戚某通过登录注册通过的方式取得了“剑侠情缘网络版”游戏账号,金山公司作为游戏的运营和管理方向戚某等玩家提供特定内容的服务,戚某参与游戏的过程表明其对服务内容的无条件接受,双方之间就此形成了相应的服务合同关系。
金山公司通过ID编号查找的方式,发现戚某账号下的游戏角色持有的10个金元宝(网络游戏交易品)与其他玩家所持有的金元宝存在编号相同的情况,而该情况的出现则意味着该交易品并非通过正常的游戏方式取得,而系通过违反游戏规则的复制等手段取得。因金山公司是“剑侠情缘网络版”这一游戏的运营和管理者,所以对该公司基于技术方法作出的上述认定本院不持异议。
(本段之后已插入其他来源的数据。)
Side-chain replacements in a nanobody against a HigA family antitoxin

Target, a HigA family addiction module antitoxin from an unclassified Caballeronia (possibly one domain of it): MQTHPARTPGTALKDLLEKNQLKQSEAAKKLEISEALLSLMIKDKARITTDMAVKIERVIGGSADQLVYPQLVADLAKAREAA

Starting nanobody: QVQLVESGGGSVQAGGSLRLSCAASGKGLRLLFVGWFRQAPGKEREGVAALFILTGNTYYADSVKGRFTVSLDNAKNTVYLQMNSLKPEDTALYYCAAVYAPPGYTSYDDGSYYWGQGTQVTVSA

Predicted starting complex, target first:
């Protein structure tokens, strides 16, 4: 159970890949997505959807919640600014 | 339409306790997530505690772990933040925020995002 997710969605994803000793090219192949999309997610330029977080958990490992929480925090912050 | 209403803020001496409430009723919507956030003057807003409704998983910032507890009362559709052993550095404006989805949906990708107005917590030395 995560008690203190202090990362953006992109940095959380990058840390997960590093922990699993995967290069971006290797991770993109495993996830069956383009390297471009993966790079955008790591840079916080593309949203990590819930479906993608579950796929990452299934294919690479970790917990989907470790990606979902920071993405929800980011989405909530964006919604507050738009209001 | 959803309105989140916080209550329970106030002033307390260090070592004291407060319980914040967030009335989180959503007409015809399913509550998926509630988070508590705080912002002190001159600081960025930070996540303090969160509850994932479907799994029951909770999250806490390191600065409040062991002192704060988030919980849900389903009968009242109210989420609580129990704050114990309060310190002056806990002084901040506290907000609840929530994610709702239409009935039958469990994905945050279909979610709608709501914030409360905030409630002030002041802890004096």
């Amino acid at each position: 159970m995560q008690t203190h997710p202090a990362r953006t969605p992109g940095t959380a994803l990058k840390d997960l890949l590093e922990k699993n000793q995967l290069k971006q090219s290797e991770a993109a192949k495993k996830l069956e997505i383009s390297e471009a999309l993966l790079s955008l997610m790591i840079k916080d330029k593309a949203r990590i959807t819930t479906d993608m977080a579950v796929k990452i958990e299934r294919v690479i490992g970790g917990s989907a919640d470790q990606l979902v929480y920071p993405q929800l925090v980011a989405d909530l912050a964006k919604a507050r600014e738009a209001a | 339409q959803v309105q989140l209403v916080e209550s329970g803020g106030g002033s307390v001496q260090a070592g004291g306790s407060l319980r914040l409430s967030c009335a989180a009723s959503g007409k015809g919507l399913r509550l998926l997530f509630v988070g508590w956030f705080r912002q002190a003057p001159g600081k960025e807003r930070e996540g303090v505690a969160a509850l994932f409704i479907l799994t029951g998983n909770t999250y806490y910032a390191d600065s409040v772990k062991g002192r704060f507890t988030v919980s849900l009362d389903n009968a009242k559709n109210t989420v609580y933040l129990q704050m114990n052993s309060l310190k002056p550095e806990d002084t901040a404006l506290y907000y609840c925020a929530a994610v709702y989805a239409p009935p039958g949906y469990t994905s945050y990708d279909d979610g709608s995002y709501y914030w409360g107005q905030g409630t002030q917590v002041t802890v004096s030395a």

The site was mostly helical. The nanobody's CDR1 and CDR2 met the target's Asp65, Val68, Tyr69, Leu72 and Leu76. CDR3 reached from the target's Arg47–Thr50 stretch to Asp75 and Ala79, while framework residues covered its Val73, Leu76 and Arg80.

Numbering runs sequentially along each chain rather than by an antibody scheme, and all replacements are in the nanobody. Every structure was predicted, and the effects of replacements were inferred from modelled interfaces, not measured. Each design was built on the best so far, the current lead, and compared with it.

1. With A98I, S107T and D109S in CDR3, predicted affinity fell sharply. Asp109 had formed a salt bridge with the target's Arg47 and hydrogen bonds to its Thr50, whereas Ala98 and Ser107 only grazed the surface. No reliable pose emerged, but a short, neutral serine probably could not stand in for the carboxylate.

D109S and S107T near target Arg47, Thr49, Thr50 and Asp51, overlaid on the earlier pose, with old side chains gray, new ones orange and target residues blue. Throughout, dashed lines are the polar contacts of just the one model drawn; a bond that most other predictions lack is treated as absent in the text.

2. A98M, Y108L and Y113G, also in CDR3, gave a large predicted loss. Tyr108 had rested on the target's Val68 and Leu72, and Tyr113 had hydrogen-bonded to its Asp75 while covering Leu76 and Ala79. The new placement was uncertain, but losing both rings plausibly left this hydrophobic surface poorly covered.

同时拥有大量该类复制交易品的游戏玩家对其他游戏玩家所造成的不公平显而易见。故金山公司作为游戏的运营和管理者,基于游戏规则及为使全体游戏玩家在公平的运行环境下进行游戏,对上述复制品予以清理并对拥有该类复制交易品的玩家采取一定的限制措施,符合游戏规则。戚某作为该款游戏的玩家,在进入该款游戏时已无条件接受有关游戏条款,故金山公司在发现其违反了游戏规则后以冻结其游戏账户的方式暂停向其提供游戏服务并不违反合同约定。其要求无条件解冻账户的请求,缺乏法律依据。原审法院认定金山公司违反合同约定,属适用法律错误。
4.二审定案结论
北京市第一中级人民法院依据《中华人民共和国民事诉讼法》第一百五十三条第一款第(二)项之规定,作出如下判决:
(1)撤销北京市海淀区人民法院(2005)海民初字第 16013号民事判决。
(2)驳回戚某的诉讼请求。
一、二审案件受理费各730元,均由戚某负担(一审已交纳,二审于本判决生效后七日内交纳)。
(七)解说
任何“游戏”的进行都离不开规则,即所谓“游戏规则”。而其规则的制定者只能是游戏的编制与管理者。网络游戏的性质决定了网络游戏的运营者、管理者同时又具有游戏规则的“裁判者”这一身份特性。所以,网络游戏的运营者和管理者与游戏玩家之间实际上存在双重关系,即提供游戏时的服务合同关系及游戏中执行游戏规则的“仲裁关系”。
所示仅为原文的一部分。